Records excerpted from a collection ->
▼▼▼

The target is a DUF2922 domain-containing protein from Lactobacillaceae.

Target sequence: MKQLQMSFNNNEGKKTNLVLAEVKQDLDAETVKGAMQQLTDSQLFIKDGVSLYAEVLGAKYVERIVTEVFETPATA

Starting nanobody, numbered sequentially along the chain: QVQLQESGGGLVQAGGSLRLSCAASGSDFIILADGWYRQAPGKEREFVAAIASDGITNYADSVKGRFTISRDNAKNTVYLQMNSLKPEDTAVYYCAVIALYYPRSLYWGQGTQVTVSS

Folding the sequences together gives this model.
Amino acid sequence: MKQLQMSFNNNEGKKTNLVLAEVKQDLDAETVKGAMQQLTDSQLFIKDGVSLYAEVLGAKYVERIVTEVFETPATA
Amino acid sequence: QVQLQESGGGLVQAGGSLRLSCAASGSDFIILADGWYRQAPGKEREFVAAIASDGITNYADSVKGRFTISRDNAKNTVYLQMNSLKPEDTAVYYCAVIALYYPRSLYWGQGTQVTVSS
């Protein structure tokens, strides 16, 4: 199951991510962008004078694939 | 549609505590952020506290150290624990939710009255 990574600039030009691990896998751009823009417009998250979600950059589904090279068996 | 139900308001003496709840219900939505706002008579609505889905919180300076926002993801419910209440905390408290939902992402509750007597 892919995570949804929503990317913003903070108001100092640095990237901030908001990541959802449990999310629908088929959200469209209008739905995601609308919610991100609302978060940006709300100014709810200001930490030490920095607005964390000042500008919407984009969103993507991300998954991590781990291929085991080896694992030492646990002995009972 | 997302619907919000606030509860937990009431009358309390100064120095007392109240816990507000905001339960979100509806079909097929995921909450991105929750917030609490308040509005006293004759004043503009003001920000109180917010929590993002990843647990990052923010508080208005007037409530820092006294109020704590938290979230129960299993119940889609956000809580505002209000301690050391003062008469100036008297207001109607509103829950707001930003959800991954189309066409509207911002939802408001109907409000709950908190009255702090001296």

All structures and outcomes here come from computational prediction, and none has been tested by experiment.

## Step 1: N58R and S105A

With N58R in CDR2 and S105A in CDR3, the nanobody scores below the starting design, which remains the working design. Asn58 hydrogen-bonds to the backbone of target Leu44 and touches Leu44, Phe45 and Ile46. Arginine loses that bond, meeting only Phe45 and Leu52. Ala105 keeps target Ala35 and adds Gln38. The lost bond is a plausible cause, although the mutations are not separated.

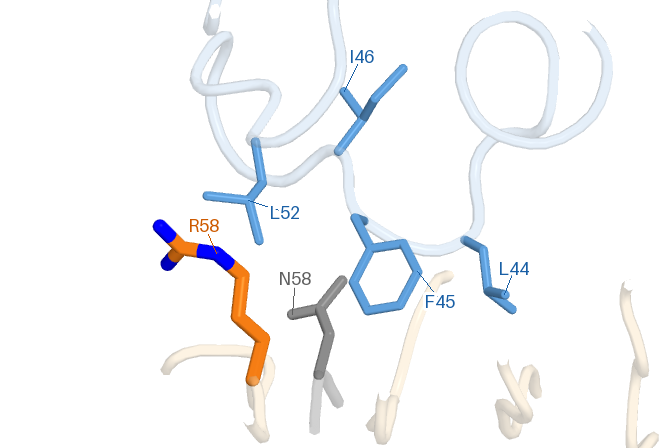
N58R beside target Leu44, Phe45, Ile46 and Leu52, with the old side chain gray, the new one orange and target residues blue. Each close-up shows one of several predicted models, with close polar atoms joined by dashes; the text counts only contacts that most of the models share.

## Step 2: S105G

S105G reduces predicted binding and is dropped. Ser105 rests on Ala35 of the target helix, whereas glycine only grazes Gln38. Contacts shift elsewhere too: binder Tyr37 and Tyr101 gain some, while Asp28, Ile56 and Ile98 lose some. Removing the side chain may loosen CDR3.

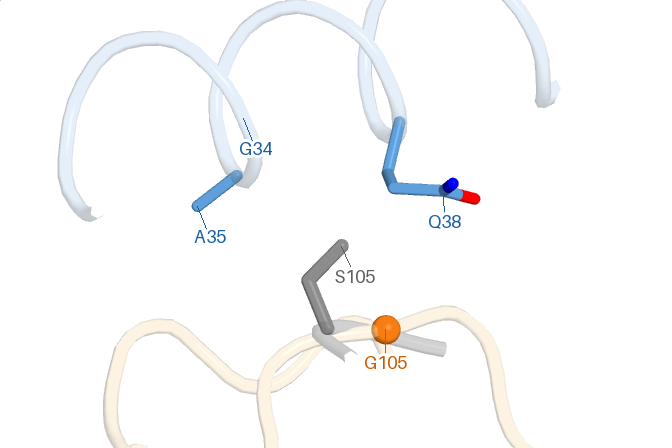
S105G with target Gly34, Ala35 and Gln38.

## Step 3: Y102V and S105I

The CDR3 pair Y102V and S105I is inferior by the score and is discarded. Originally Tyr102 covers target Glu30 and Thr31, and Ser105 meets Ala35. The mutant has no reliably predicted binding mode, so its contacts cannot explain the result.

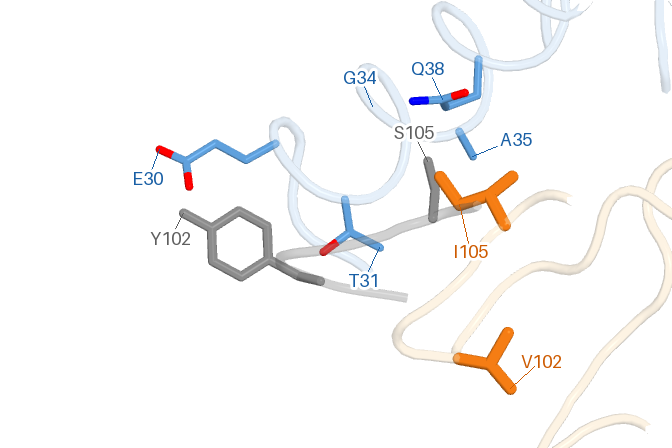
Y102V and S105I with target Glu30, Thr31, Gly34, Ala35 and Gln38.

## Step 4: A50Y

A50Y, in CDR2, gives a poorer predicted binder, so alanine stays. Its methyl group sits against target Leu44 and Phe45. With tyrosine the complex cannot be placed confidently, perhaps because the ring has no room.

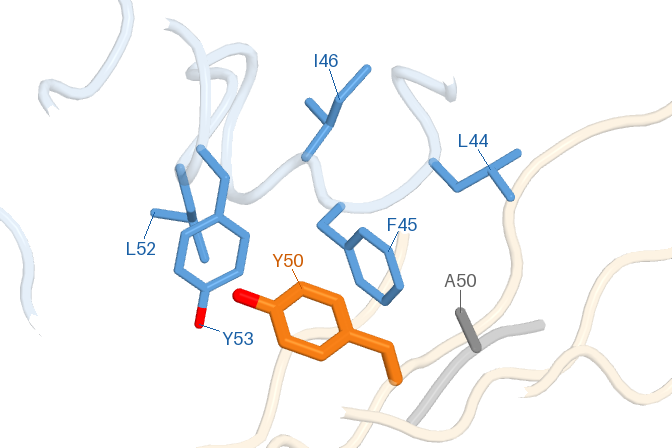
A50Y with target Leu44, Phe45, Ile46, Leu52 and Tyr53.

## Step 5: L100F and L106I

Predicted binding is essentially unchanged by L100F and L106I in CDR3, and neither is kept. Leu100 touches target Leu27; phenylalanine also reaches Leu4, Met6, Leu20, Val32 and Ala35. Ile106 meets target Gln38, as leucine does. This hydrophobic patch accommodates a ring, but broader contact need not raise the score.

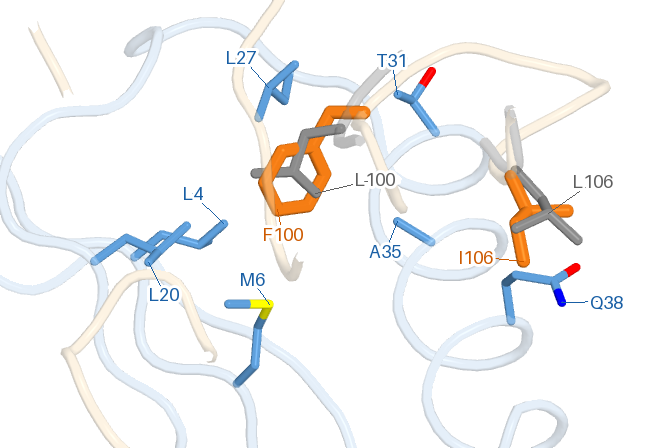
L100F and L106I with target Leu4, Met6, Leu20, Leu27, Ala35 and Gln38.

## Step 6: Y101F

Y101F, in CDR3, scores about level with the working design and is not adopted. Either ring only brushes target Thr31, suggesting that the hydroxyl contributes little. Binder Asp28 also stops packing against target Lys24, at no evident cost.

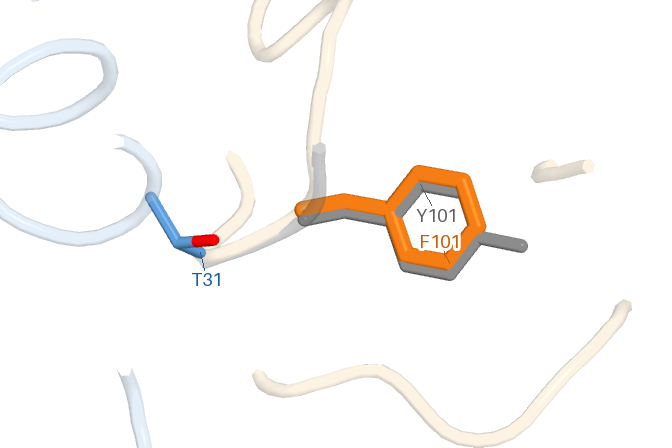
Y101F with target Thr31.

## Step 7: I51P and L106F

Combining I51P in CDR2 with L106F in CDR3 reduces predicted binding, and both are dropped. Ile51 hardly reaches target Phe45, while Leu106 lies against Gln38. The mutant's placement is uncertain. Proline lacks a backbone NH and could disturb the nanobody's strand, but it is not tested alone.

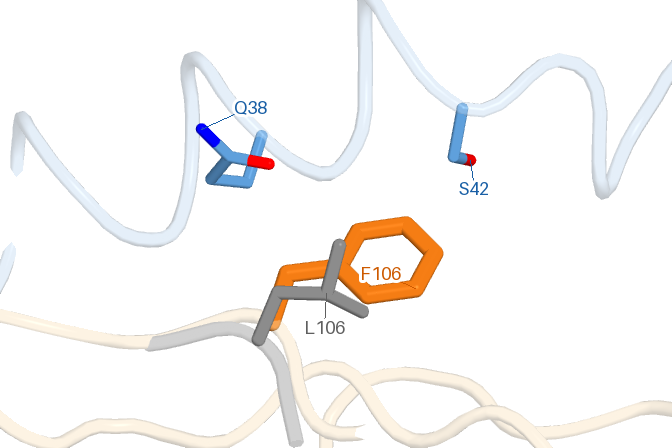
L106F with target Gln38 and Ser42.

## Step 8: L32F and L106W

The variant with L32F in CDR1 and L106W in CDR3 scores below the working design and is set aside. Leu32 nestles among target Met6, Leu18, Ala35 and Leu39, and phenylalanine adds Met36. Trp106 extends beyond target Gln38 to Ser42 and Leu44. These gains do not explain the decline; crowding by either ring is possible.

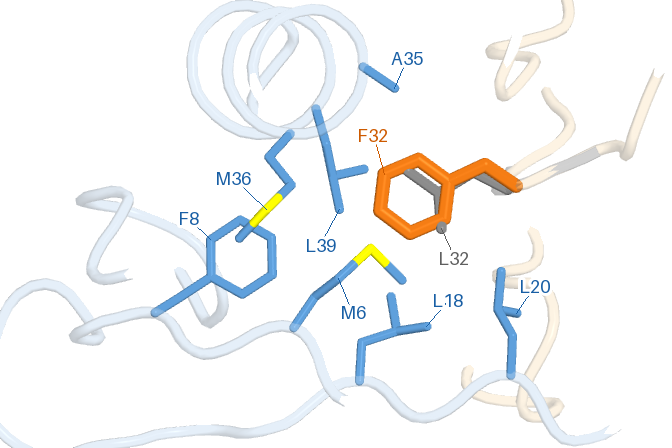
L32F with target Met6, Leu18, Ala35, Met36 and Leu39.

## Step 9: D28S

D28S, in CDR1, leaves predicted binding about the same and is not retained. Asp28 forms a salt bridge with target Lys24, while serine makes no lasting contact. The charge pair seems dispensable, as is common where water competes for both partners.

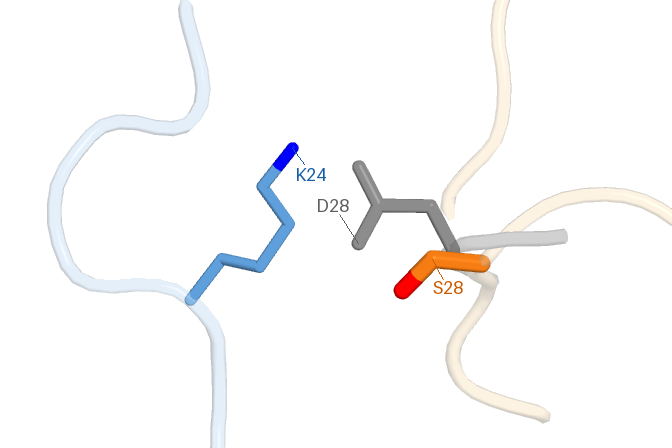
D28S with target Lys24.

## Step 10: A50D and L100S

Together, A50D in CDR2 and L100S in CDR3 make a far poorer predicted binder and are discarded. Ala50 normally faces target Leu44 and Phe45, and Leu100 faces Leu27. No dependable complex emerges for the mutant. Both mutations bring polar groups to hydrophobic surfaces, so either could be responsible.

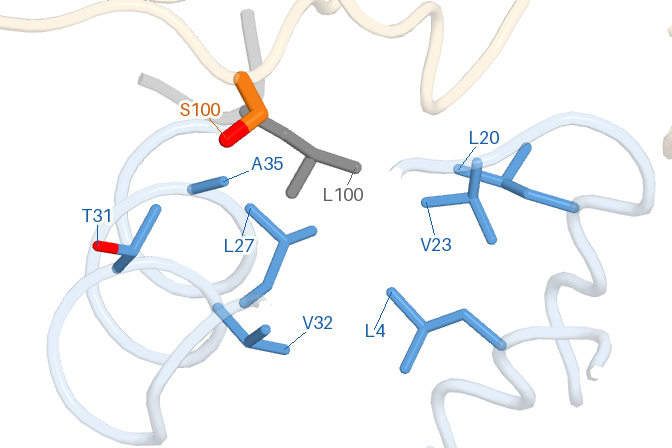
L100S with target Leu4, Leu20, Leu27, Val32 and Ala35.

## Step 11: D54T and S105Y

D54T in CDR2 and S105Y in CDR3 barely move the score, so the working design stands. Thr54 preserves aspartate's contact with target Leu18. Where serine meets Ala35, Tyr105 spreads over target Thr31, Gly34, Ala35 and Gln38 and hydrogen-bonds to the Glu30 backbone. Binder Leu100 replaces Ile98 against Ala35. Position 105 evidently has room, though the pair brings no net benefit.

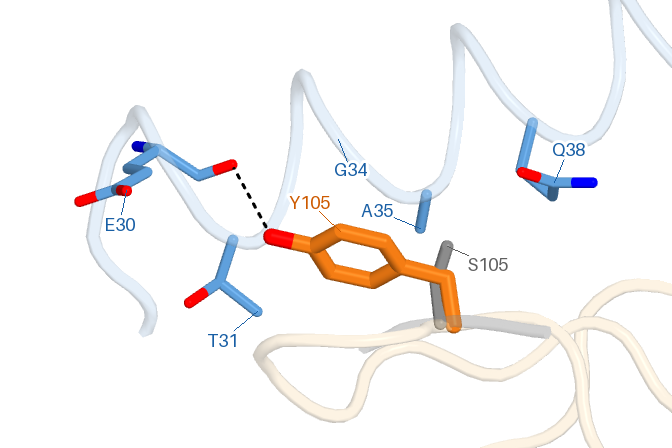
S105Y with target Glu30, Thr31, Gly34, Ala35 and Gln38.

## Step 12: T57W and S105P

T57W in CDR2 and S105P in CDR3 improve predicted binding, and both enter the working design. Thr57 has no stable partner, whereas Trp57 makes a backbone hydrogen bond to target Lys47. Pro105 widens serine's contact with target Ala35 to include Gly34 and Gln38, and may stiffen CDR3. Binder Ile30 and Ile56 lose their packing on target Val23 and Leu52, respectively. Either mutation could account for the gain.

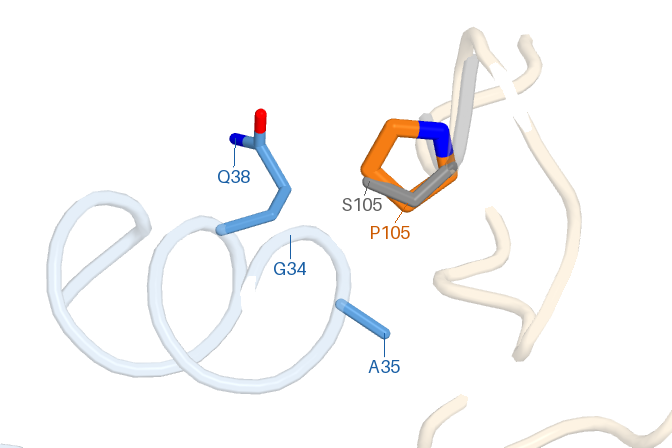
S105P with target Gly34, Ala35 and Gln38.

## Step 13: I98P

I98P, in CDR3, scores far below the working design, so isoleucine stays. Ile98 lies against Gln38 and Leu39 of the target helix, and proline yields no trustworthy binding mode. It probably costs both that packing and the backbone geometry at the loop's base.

▲▲▲

TO DO -> Pick out and copy the lines of the entries that hold the string "stays".

FINISHED TASK ->
A50Y, in CDR2, gives a poorer predicted binder, so alanine stays. Its methyl group sits against target Leu44 and Phe45. With tyrosine the complex cannot be placed confidently, perhaps because the ring has no room.
I98P, in CDR3, scores far below the working design, so isoleucine stays. Ile98 lies against Gln38 and Leu39 of the target helix, and proline yields no trustworthy binding mode. It probably costs both that packing and the backbone geometry at the loop's base.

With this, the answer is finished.